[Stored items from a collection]
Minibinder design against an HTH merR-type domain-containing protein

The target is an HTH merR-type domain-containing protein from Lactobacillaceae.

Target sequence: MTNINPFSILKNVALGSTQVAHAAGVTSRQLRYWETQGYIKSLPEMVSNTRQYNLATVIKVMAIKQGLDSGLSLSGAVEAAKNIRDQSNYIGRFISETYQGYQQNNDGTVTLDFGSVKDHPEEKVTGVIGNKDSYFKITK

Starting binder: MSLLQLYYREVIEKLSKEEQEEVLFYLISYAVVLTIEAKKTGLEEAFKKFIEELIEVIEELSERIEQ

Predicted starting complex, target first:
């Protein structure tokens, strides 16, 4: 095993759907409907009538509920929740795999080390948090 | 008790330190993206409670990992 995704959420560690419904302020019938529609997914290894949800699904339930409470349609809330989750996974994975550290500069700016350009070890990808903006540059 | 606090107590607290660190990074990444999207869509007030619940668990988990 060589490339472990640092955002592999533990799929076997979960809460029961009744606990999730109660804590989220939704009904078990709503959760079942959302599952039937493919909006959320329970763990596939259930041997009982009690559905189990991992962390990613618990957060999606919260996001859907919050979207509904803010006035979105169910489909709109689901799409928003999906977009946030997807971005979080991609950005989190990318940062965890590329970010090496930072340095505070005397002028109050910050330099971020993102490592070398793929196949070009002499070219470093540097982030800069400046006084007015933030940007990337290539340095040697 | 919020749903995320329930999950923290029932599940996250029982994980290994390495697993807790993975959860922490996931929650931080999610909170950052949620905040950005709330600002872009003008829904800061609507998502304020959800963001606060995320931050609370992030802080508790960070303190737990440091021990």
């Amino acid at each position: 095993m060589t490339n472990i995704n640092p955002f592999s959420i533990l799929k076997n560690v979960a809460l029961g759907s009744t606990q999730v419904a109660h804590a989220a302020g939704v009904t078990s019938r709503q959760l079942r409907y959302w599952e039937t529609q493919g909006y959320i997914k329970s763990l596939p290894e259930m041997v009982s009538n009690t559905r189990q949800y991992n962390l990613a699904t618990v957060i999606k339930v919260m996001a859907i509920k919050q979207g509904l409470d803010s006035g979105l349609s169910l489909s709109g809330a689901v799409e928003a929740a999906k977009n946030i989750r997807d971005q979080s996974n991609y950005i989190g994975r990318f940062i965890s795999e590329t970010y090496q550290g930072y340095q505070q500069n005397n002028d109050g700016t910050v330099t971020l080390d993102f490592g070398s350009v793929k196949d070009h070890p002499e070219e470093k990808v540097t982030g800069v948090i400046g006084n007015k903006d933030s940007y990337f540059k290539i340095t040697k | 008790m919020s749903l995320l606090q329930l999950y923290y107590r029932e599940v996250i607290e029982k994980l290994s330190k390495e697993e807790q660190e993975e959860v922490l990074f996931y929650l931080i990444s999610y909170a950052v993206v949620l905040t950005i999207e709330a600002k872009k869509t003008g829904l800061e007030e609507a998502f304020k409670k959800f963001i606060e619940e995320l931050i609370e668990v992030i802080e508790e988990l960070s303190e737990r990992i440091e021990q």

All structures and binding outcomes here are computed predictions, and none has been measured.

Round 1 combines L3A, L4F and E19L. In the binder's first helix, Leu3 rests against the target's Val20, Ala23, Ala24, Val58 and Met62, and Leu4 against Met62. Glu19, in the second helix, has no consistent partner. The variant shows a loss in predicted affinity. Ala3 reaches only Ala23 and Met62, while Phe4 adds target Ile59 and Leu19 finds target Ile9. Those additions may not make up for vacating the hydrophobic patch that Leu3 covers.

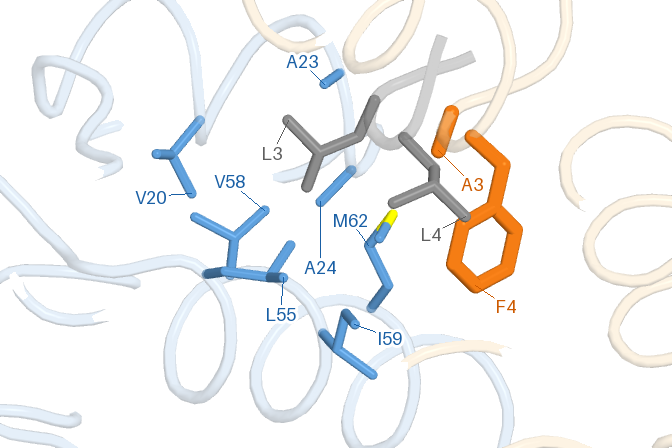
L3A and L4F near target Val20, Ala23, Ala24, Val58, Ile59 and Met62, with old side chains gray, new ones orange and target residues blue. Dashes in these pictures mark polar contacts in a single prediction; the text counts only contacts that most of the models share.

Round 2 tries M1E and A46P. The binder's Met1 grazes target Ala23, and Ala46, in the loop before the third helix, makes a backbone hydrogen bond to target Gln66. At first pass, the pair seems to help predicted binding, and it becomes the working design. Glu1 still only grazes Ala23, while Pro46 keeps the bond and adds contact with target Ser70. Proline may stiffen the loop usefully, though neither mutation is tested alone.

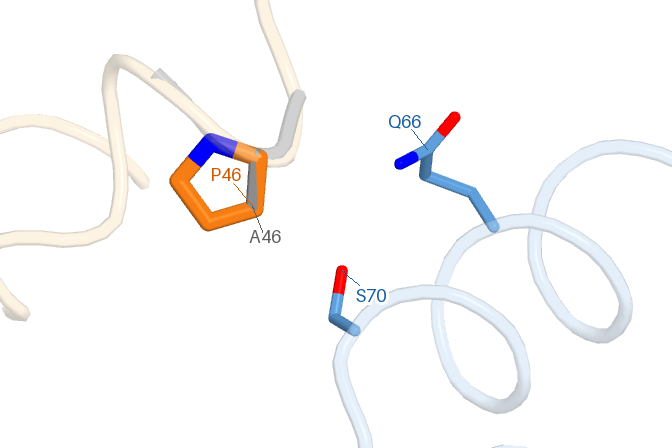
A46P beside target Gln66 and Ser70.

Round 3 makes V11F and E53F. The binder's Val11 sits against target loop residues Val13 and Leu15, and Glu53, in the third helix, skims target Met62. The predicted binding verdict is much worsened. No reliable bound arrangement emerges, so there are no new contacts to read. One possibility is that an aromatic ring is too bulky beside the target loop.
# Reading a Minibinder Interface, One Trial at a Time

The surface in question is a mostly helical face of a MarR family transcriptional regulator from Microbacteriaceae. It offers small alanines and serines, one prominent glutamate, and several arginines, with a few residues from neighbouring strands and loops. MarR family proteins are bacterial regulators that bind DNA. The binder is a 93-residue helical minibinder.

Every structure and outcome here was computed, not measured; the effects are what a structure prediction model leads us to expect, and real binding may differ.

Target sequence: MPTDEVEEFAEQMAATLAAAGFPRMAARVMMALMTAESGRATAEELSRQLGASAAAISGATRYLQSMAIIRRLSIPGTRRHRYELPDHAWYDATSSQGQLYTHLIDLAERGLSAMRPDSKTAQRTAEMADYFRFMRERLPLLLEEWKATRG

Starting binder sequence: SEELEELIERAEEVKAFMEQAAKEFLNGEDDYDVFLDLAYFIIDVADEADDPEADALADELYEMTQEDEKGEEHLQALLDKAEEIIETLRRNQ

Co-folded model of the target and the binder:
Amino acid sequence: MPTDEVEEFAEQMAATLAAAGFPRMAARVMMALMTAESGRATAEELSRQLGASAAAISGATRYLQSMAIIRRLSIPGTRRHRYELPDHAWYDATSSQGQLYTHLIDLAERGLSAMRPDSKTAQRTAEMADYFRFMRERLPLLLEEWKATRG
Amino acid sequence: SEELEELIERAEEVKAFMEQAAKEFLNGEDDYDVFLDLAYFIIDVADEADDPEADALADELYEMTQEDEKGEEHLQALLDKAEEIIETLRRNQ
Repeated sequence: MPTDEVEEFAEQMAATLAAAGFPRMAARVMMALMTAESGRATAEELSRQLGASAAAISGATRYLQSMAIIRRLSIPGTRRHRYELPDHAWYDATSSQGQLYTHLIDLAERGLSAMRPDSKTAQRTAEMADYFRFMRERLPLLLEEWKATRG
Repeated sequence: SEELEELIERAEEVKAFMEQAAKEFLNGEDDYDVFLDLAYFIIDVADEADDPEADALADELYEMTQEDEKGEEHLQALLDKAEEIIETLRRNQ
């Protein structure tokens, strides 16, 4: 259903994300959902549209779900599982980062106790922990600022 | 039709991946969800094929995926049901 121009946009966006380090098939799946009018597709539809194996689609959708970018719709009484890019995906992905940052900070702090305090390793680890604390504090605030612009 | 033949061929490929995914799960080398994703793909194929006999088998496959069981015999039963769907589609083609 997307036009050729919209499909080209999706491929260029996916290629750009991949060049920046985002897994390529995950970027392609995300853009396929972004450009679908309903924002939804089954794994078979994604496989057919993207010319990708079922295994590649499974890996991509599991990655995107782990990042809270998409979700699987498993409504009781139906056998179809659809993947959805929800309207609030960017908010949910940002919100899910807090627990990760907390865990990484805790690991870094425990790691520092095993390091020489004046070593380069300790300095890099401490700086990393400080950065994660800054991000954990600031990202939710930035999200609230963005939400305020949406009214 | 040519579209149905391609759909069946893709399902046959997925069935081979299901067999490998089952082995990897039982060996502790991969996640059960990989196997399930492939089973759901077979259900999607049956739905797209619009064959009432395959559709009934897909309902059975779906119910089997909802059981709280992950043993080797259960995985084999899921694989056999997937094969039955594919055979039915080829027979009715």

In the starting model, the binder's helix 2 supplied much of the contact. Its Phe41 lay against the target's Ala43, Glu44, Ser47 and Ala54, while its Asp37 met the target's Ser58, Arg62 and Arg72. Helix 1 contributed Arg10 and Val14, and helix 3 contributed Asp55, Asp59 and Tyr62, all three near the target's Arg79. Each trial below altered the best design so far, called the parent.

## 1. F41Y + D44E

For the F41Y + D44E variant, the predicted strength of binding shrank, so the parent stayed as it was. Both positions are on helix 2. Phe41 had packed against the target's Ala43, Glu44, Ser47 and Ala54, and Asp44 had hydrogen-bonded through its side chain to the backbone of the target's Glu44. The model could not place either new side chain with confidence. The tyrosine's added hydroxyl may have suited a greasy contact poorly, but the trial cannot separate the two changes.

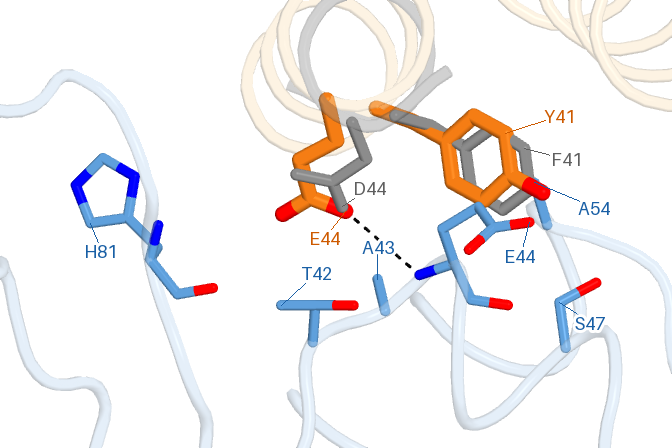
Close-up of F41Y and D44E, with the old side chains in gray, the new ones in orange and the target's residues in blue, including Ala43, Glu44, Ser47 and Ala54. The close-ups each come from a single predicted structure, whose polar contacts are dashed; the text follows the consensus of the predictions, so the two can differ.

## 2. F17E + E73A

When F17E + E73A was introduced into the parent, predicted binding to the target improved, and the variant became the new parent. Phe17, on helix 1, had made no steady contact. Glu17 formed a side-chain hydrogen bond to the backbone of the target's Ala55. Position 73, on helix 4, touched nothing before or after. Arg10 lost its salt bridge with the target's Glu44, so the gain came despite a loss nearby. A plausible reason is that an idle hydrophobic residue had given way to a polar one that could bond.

### What you need to do
Among the entries, find every line holding "beside" and return it.

### Solution to the exercise
A46P beside target Gln66 and Ser70.
Round 3 makes V11F and E53F. The binder's Val11 sits against target loop residues Val13 and Leu15, and Glu53, in the third helix, skims target Met62. The predicted binding verdict is much worsened. No reliable bound arrangement emerges, so there are no new contacts to read. One possibility is that an aromatic ring is too bulky beside the target loop.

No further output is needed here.